Programs are procedures, described in a computer language that implement pure data processing functions. Rather than offering a query model through which data can be accessed in an organized way, programs generate data in primitive forms (e.g. streams or files). They also perform computationally intensive calculations, so that appropriate recovery and caching techniques must be employed to avoid repetition of costly computations. Last but not least, program components can be very difficult to transport and execute on platforms other than the one where they are already installed, so that they must be invoked remotely.

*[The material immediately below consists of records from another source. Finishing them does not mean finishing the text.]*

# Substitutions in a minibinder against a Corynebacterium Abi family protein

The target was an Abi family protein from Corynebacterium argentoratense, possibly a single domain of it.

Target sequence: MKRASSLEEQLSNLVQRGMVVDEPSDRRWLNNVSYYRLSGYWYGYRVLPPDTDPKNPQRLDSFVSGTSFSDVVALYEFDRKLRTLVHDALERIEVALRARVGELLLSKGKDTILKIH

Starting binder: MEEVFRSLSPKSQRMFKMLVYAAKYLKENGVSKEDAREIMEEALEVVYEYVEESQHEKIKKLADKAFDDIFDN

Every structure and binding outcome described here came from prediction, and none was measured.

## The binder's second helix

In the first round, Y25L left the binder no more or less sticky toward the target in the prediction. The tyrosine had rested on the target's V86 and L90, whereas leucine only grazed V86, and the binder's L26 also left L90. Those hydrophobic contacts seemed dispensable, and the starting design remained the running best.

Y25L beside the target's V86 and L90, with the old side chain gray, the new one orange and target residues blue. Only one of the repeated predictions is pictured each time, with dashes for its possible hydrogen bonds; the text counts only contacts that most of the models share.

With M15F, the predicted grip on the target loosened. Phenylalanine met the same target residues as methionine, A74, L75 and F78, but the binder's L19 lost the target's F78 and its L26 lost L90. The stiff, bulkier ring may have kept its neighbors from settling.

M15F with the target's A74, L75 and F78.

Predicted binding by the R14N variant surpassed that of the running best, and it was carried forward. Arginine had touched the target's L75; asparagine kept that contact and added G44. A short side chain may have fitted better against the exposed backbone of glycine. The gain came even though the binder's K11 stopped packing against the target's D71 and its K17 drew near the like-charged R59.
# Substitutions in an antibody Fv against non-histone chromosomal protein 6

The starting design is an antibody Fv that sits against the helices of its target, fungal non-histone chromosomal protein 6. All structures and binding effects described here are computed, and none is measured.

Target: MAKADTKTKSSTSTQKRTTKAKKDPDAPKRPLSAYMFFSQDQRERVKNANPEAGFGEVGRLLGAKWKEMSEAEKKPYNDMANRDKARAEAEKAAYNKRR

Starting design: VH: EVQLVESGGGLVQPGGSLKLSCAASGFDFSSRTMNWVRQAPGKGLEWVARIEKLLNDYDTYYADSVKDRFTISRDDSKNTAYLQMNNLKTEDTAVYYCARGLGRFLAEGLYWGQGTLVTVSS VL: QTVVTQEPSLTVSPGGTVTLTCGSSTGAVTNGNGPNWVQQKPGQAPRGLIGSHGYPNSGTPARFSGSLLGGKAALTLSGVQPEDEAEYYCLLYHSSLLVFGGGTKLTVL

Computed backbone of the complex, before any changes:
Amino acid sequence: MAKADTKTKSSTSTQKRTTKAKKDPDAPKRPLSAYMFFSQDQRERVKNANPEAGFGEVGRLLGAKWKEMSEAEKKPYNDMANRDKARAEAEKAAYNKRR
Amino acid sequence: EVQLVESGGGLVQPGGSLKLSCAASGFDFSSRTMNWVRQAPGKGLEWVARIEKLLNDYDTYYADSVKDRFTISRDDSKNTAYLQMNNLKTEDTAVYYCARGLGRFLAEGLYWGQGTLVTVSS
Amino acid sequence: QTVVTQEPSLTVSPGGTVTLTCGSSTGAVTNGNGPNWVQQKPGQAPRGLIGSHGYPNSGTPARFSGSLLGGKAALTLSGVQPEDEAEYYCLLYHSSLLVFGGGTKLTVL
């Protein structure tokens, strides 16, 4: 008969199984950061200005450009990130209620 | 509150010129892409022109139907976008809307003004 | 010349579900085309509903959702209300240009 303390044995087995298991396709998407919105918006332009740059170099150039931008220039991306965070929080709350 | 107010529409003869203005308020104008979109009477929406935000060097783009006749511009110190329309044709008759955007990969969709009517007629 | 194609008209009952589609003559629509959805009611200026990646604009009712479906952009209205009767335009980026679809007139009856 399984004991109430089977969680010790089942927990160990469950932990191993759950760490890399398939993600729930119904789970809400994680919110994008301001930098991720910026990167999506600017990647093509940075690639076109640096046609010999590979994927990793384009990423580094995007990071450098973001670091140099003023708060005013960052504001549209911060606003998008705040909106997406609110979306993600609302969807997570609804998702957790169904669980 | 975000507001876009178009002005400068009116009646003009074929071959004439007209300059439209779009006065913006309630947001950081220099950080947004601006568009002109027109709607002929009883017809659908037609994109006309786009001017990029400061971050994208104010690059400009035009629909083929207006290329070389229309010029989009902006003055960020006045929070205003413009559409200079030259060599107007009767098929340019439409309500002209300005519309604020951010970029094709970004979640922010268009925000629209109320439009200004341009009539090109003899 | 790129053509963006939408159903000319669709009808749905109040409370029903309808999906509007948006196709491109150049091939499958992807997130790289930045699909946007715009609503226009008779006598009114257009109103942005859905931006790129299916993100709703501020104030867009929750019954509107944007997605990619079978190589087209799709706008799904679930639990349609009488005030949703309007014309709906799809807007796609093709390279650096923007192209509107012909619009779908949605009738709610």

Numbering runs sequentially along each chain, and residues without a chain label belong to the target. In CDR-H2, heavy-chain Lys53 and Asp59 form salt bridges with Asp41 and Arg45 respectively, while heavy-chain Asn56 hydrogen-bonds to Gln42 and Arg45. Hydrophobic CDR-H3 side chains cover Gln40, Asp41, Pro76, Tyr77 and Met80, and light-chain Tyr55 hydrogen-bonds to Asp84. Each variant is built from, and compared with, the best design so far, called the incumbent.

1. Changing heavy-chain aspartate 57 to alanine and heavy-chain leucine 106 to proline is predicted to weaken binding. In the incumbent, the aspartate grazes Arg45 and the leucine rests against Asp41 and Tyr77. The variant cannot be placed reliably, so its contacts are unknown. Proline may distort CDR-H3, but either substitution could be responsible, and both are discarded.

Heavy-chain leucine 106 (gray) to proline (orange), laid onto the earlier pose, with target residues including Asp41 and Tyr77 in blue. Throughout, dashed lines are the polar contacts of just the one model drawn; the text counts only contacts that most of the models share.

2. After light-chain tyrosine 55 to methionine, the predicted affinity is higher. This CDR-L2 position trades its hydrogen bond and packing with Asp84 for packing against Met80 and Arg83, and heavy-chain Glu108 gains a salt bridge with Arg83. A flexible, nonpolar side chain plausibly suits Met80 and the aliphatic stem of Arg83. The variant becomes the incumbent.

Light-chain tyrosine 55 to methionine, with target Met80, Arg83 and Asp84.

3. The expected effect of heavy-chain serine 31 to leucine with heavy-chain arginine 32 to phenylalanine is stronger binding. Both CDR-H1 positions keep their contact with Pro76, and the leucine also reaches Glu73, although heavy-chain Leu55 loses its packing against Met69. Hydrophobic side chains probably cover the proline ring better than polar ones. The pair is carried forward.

Every component has metadata associated with it. Thus, registered objects can be located via corresponding meta-searches about their properties. Data collections and mediators bear metadata describing their conceptual schemata and querying capabilities. Programs are described via metadata about the scientific models implemented, the run time requirements of the executable, and the type of the input and output. Metadata are the key issue in an cross-disciplinary system with numerous underlying components: only when we know all significant details about data and programs we will be able to combine them and use them with minimal extra human effort.

Access to the system, is given through a single web-based interface, which allows users to browse through the object collections in order to discover data sets, mediators, and programs of interest. This is achieved by invoking a metadata search engine that locates objects based on their metadata descriptions and returns a list of links to the corresponding objects. In addition, data collections, mediators and programs are put together to offer the user two advanced modes of use: applications and workflows. Applications are rigid software components tailored to a specific information-processing task. Each application uses a well-defined subset of the system's data collections, combines their content in a certain way, and provides value-added services to a known user group. Hence, data integration and processing functions of applications are introduced via carefully designed mediators. Workflows are program pipelines that can be set up at run time, by locating the appropriate components and interactively linking them with each other. Based on the type of the components selected, the system checks for incompatibilities and runtime restrictions, creates an execution context, set up the network connections among the various components, and invokes them in the appropriate order.

This hybrid approach greatly enhances flexibility. On the one hand, mediation is used to offer robust data abstraction with advanced querying capabilities, and to promote incremental development, which is required to build heavy-weight applications such as decision making tools. On the other hand, the collaborative workflow environment is addressing the needs of the scientific community for flexible experimentation with the available system components, at run time. In fact, a workflow can be used to test processing scenaria for a particular user community, in a "plug-and-play" fashion, before embodying them into the system as mediators and applications.